(dissenting).
The District Judge found that a reorganization was hopeless, and for that reason alone dismissed the petition as not filed in good faith. He relied on decisions in reorganization proceedings involving ordinary corporations, not railroad companies. The judge is the judge of proper reorganization in the former cases: The Interstate Commerce Commission has the final decision in the case of a railroad company within its jurisdiction. The Commission was duly served here but has not appeared. It has the right to propose a plan, but not till the petition has been approved. The judge here has delayed for five months acting on the approval. Nevertheless the pe*422titioning creditor has proposed a tentative plan. The railroad company has approved the plan, and filed an answer adopting the petition and joined in its prayers. The receiver has done the same thing.
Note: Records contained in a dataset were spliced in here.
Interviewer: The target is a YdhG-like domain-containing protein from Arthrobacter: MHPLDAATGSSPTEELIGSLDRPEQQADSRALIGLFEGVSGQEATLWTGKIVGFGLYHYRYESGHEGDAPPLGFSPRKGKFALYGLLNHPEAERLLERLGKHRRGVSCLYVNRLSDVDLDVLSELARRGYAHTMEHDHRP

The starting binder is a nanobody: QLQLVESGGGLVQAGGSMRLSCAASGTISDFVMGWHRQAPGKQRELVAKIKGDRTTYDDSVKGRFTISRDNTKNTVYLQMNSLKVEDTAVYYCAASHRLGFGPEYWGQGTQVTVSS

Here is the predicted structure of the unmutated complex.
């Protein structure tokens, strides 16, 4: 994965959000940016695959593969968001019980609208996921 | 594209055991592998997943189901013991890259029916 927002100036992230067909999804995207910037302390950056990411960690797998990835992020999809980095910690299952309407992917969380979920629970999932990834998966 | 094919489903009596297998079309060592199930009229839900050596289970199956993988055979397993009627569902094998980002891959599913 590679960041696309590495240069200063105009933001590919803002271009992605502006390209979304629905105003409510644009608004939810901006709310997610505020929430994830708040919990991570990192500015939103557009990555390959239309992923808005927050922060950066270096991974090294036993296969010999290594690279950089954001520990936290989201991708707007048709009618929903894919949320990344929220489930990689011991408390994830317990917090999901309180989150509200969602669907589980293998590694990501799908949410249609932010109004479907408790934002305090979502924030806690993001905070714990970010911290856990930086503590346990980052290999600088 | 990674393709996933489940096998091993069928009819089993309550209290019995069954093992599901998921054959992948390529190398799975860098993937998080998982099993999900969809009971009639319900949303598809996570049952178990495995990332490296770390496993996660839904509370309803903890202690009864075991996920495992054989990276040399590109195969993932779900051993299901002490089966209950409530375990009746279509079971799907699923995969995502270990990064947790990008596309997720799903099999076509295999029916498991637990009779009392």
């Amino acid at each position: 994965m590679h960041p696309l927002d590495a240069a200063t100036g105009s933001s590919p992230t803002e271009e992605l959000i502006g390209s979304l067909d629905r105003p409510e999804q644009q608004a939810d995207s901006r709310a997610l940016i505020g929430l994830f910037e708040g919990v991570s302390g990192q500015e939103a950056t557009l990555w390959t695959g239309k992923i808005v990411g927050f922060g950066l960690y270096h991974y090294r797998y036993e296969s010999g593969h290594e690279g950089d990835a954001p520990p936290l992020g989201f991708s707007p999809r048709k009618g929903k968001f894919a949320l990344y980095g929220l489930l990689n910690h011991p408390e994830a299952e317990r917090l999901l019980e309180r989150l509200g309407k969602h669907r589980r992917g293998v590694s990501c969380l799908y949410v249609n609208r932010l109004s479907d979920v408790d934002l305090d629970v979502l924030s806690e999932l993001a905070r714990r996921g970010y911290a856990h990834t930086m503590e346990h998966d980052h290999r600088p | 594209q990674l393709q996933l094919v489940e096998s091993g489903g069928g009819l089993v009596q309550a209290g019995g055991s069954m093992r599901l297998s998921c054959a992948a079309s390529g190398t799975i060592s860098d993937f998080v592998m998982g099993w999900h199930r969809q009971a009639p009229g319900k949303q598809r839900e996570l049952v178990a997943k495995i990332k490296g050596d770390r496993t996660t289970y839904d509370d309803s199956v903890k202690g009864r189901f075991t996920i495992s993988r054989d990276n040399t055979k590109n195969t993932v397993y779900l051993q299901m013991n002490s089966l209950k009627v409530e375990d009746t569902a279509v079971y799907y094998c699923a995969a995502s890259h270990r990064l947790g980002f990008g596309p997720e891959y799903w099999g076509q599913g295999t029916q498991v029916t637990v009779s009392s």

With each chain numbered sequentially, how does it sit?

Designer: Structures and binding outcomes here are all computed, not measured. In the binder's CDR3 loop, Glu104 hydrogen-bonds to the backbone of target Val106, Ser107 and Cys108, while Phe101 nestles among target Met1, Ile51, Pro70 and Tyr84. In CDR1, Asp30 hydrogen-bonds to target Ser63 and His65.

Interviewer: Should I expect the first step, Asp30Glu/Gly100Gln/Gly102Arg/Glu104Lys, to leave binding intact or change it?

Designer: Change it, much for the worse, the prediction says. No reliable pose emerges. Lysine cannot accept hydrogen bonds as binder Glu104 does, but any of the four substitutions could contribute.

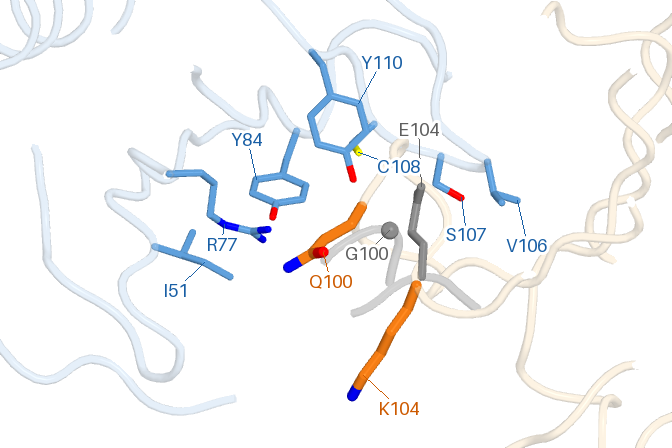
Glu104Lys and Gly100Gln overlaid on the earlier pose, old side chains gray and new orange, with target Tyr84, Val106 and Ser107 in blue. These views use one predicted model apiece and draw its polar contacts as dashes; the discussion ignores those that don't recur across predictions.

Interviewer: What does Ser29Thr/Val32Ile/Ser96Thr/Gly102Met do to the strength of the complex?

Everyone thinks the case should proceed except the judge. His objection is that cash will he required, and he does not see where it is coming from. I do not think that is his responsibility on a question of good faith in filing the petition. If the Interstate Commerce Commission can approve some plan as sound and acceptable to it, may not the community served by the railroad subscribe the necessary money? Railroads are often built that way.
The public, as well as stockholders and creditors, are interested in preserving the existence of an interstate carrier, and the Commission is the representative of the public, and has peculiar competence in a matter of reorganization. Here we have a railroad company which admittedly cannot carry on in its present circumstances. It and its creditors and its receiver all wish to get it reorganized and express hope that it can be done. The Commission has not been heard from, or really been afforded an opportunity to be heard, since the case was not really in court. I see no want of good faith in this effort to reorganize. The court should have afforded the opportunity.